MediaRecorder is the most starred feature in the history of Chrome, current reports note. With interest going as far back as 2012, and 2,877 people starring the issue to implement the tool, the move to make it a part of both Chrome and Firefox is a perfectly rational move in the end. Now users can get access to that easy recording of both video and audio from a Web app with MediaRecorder.
The possibilities for such a tool are fairly extensive; out on Google Developers, a variety of use cases were suggested, and several others are likely to follow as more people get a look at this tool and what it can do. For instance, some envision a recorder for ski runs that can synchronize video and GeoLocation data to produce a richer experience, or an easy voice memo app, all that can be run from a Web browser without the need for plugins.

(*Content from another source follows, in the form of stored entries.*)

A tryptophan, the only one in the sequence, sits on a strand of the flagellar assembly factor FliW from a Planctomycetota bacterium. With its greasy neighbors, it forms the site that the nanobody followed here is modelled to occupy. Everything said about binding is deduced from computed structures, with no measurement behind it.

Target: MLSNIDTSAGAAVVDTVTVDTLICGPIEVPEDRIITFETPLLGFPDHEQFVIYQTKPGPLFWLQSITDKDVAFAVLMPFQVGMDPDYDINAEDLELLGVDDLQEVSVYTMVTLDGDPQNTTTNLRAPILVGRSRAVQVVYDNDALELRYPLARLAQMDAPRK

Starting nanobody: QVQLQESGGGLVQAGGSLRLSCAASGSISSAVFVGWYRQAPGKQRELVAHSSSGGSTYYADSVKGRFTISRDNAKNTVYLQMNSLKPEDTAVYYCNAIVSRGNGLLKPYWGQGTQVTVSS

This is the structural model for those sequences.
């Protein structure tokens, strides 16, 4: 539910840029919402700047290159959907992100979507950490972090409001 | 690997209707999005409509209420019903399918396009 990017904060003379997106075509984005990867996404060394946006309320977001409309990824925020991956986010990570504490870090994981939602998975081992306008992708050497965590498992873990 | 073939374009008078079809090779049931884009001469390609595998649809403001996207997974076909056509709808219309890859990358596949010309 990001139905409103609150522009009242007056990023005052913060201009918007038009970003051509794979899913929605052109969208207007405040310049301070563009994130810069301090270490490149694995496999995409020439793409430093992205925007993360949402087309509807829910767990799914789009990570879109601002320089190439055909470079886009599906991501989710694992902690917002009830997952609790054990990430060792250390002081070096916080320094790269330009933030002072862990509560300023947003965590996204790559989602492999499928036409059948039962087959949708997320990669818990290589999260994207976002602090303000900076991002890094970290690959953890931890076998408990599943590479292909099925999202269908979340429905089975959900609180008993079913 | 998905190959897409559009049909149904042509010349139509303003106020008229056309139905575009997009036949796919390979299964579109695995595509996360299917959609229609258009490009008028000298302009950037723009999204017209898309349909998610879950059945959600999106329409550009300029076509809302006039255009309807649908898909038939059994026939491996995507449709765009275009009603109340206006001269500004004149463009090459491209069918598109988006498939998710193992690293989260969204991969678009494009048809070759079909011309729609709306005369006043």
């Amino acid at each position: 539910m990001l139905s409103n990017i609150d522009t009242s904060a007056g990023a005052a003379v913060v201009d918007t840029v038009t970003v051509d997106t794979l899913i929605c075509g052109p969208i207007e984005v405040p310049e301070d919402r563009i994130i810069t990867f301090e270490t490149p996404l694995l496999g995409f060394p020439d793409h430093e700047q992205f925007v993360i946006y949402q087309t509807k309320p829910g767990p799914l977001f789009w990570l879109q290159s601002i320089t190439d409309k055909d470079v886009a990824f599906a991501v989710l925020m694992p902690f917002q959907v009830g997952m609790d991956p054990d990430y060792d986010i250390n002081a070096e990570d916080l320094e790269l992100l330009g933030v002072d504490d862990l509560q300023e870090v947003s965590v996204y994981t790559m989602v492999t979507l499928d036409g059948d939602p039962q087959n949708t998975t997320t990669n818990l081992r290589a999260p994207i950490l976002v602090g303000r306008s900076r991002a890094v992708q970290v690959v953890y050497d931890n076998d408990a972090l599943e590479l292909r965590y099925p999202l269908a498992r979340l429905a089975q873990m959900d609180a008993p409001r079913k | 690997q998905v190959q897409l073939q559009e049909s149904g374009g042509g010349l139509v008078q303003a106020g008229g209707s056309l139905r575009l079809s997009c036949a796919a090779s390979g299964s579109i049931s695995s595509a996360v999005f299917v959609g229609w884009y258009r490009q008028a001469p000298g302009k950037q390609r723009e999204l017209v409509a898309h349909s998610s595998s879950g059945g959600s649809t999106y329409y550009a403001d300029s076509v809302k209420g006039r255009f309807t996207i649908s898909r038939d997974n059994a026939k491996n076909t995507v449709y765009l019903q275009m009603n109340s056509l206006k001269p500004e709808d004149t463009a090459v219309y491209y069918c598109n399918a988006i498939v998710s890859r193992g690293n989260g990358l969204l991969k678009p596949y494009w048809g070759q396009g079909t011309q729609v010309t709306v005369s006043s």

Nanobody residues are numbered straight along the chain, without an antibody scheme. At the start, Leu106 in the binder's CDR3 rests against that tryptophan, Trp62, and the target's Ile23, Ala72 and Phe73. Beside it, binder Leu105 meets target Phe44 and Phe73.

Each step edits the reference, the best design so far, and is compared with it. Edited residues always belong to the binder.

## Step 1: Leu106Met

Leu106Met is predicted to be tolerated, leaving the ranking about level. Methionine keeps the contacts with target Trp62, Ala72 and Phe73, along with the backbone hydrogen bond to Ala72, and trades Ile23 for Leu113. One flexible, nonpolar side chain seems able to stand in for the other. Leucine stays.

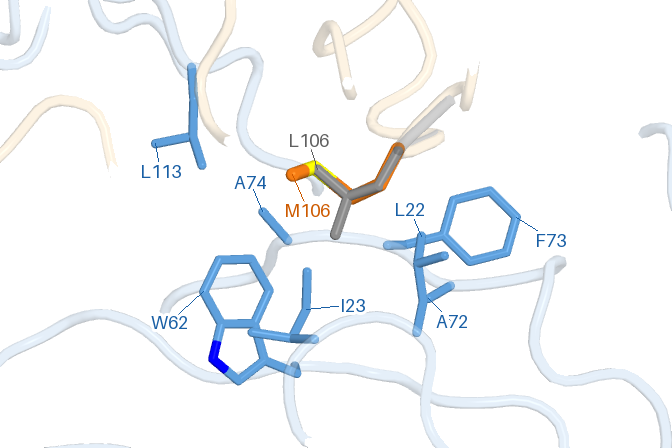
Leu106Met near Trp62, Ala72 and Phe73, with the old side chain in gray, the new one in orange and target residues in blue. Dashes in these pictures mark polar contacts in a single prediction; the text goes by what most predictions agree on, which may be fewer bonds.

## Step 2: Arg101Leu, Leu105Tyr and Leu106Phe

Regardless of what it's actually used for, it's currently available for Firefox and Chrome users in both Android and desktop flavors, so users will be able to put it into action directly. Using it in either Chrome 47 or 48 requires the activation of “experimental Web Platform features” found in the chrome://flags page, and those interested in audio recording will need either Firefox or Chrome 49. Chromes 47 and 48 will only handle video. Further, those using Chrome on Android can save and download recordings, but recordings in a video element made with window.url.createObjectURL ( ) can't be viewed yet. It's a bug that's already known, and is likely being fixed.

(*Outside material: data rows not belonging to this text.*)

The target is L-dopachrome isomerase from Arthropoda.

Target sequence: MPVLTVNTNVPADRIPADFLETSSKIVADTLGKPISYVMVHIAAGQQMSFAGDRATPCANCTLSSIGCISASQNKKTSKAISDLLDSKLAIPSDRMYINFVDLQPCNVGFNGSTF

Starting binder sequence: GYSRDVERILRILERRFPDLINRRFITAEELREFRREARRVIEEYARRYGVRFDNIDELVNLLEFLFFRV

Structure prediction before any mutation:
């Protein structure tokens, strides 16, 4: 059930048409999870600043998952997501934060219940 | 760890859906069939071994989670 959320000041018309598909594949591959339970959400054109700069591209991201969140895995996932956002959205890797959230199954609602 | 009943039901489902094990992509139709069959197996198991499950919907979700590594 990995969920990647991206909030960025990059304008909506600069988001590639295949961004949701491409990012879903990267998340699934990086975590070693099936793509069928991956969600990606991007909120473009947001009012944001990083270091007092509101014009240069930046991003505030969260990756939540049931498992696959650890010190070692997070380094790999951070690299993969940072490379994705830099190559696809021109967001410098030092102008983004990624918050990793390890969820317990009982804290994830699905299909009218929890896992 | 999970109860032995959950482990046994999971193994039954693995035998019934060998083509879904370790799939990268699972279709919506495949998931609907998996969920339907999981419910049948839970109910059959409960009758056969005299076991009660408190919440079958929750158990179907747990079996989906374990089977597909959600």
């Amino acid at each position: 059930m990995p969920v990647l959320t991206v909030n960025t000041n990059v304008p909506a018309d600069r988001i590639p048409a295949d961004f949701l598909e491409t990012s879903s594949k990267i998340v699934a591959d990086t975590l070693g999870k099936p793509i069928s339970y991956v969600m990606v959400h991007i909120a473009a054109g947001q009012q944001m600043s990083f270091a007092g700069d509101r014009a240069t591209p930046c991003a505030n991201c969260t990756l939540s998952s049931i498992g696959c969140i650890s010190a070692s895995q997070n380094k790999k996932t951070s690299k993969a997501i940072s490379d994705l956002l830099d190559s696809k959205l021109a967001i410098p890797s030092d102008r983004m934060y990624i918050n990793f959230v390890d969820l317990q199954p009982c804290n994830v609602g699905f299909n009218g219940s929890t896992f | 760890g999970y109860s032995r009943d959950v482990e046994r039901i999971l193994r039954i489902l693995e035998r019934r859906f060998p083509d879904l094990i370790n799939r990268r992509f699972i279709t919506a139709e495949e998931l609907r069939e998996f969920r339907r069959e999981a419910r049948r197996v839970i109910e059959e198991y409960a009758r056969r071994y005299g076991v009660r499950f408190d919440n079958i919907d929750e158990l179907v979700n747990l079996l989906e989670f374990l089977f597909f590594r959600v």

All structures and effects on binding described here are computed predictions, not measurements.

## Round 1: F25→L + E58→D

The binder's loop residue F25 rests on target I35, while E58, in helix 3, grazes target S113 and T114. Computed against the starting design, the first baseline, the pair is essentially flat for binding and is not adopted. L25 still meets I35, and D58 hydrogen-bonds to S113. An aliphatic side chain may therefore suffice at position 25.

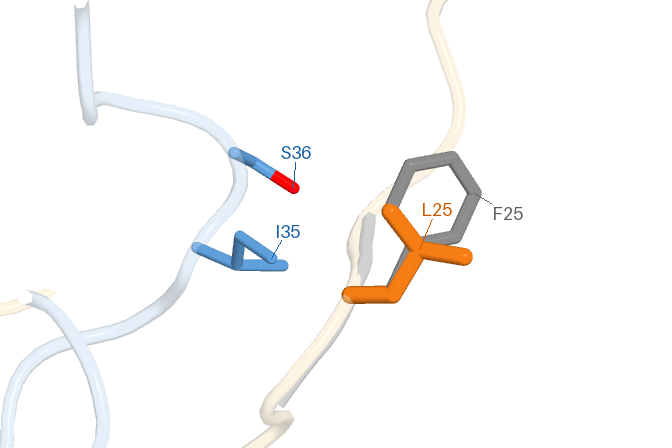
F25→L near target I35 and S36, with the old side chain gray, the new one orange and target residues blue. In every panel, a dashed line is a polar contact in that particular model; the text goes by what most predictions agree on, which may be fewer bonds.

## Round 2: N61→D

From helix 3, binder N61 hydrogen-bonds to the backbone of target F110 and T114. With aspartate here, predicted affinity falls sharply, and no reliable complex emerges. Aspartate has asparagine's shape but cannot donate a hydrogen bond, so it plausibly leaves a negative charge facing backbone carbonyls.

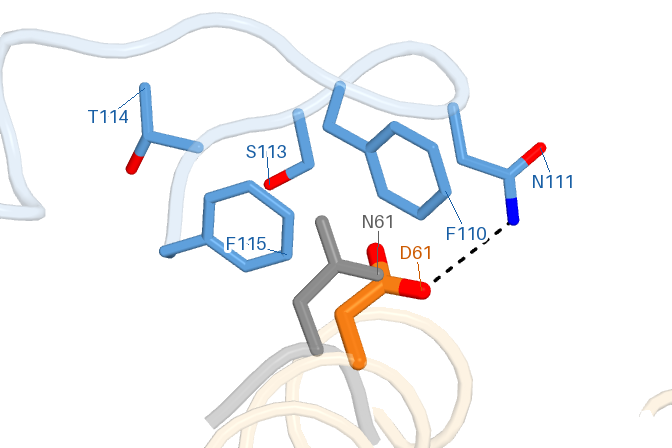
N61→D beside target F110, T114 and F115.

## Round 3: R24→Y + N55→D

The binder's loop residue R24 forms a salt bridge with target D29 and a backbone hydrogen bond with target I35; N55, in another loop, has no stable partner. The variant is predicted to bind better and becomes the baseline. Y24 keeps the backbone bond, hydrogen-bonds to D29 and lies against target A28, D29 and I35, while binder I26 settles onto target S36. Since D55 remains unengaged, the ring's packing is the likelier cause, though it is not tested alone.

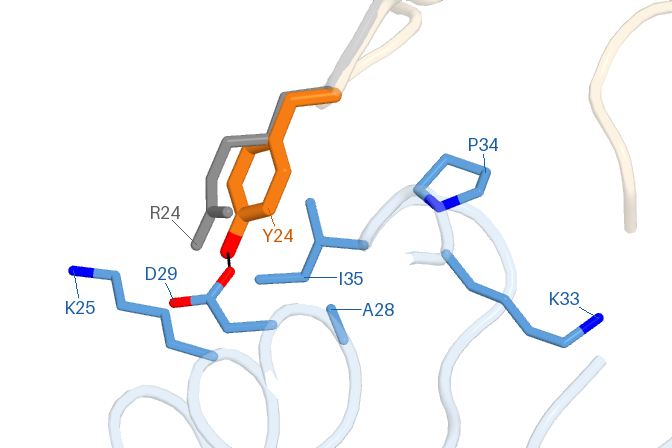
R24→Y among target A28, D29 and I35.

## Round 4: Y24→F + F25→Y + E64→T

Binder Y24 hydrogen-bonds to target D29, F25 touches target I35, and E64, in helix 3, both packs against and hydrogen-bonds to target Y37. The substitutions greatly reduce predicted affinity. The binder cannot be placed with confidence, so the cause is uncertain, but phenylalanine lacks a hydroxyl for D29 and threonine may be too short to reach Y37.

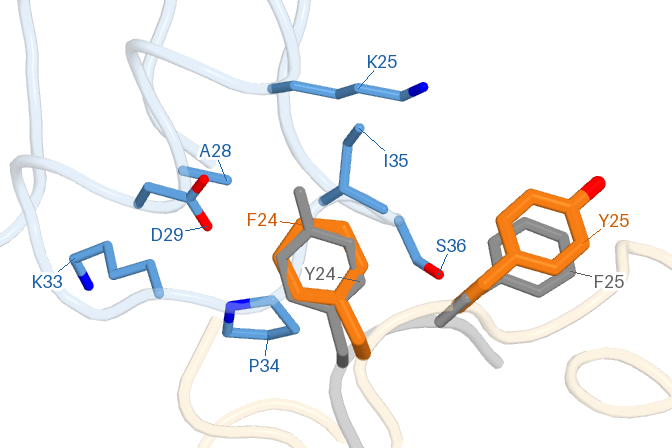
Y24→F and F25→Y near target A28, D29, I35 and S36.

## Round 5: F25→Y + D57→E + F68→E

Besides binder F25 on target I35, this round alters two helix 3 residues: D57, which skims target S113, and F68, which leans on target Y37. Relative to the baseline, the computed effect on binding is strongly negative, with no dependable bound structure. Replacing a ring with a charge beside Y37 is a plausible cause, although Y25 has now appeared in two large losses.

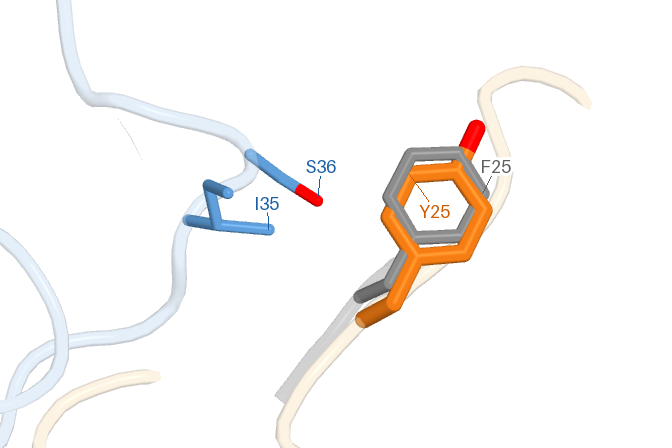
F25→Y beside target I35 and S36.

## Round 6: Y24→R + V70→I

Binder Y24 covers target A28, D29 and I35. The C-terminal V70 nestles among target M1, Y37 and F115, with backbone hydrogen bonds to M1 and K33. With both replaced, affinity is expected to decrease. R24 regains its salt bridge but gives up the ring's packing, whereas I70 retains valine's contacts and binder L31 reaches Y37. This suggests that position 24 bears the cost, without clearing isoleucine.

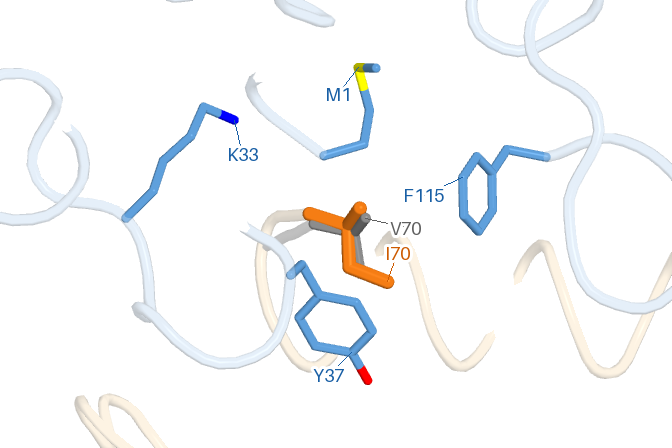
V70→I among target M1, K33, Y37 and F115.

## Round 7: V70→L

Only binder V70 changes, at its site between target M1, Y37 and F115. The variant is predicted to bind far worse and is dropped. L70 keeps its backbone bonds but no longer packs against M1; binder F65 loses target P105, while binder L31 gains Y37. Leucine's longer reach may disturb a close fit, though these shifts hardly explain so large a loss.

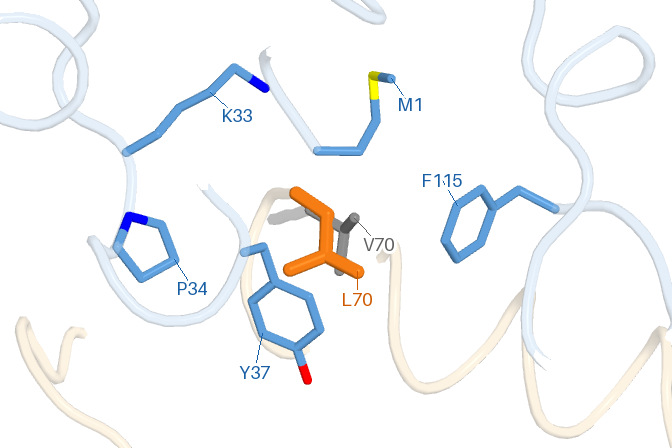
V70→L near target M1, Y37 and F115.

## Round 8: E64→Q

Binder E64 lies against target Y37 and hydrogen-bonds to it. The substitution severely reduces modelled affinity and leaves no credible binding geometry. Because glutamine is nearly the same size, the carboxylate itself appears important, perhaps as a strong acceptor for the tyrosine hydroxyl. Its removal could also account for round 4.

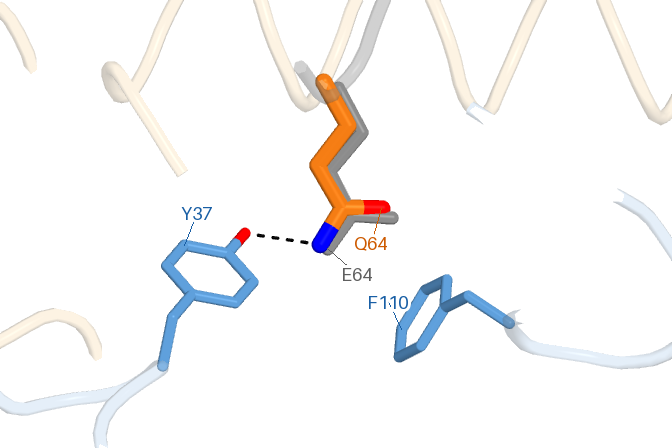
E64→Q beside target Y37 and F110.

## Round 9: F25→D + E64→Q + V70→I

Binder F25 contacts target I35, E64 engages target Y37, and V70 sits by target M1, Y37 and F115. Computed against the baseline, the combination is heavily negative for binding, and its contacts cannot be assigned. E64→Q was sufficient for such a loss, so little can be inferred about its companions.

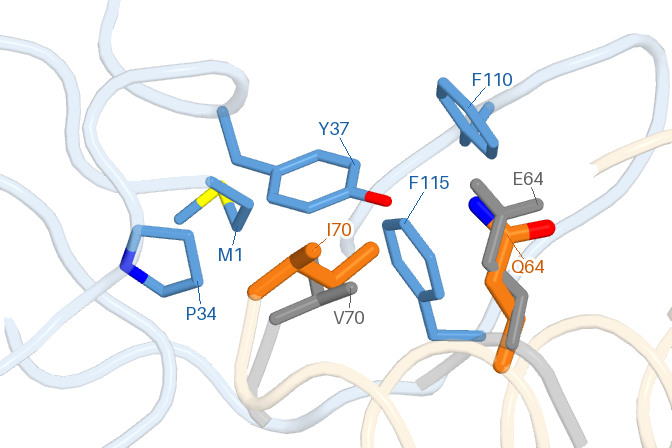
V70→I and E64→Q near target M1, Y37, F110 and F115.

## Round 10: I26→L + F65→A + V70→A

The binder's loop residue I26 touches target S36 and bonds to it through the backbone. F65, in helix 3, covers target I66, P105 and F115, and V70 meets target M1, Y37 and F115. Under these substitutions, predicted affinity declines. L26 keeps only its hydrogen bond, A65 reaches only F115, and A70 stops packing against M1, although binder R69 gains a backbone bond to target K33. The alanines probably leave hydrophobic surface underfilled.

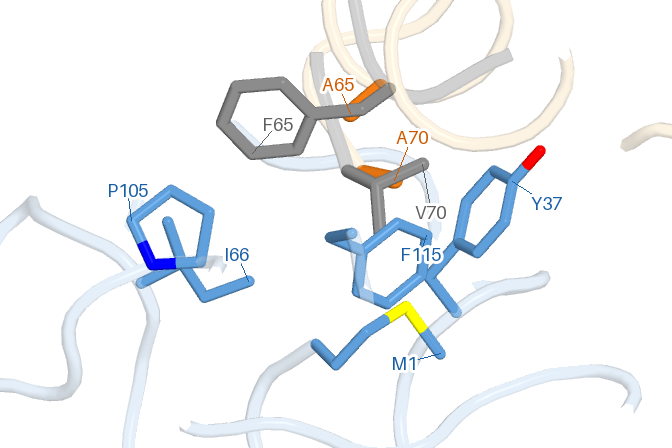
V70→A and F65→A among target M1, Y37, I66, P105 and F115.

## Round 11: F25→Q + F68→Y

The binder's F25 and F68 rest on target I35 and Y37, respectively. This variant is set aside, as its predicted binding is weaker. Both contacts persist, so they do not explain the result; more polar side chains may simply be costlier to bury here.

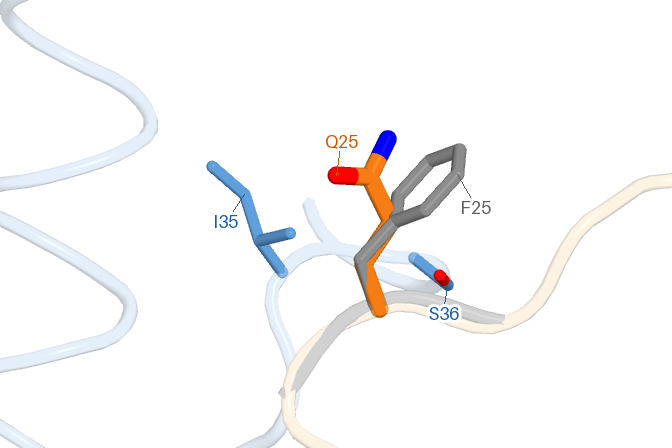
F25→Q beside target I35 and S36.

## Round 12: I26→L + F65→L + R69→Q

Perhaps most interestingly, Google Developers notes that “the ability to record audio and video without plugins is relatively new to web apps”, so feedback is encouraged for both the application programming interfaces (APIs) and the uses that are most important to the user base so future development priorities can be established.
While it might be easy to dismiss this sort of thing as having already been done, it really hasn't been done as a Web app, accessible from a browser. That can give it some extra versatility, as dedicated apps for this sort of thing require download for use. That may not go over well in some information technology (IT) schemes, and some devices may not do so well with a dedicated app. A Web app accessible from a browser, meanwhile, works well with the devices that are sufficiently equipped to run the browser, and that makes use cases a little more flexible overall.
Flexibility is one of the biggest cases for Web apps, and MediaRecorder demonstrates this first-hand. As the field grows, so too will the use cases, and Web-based tools might ultimately prove an even bigger market than dedicated app stores.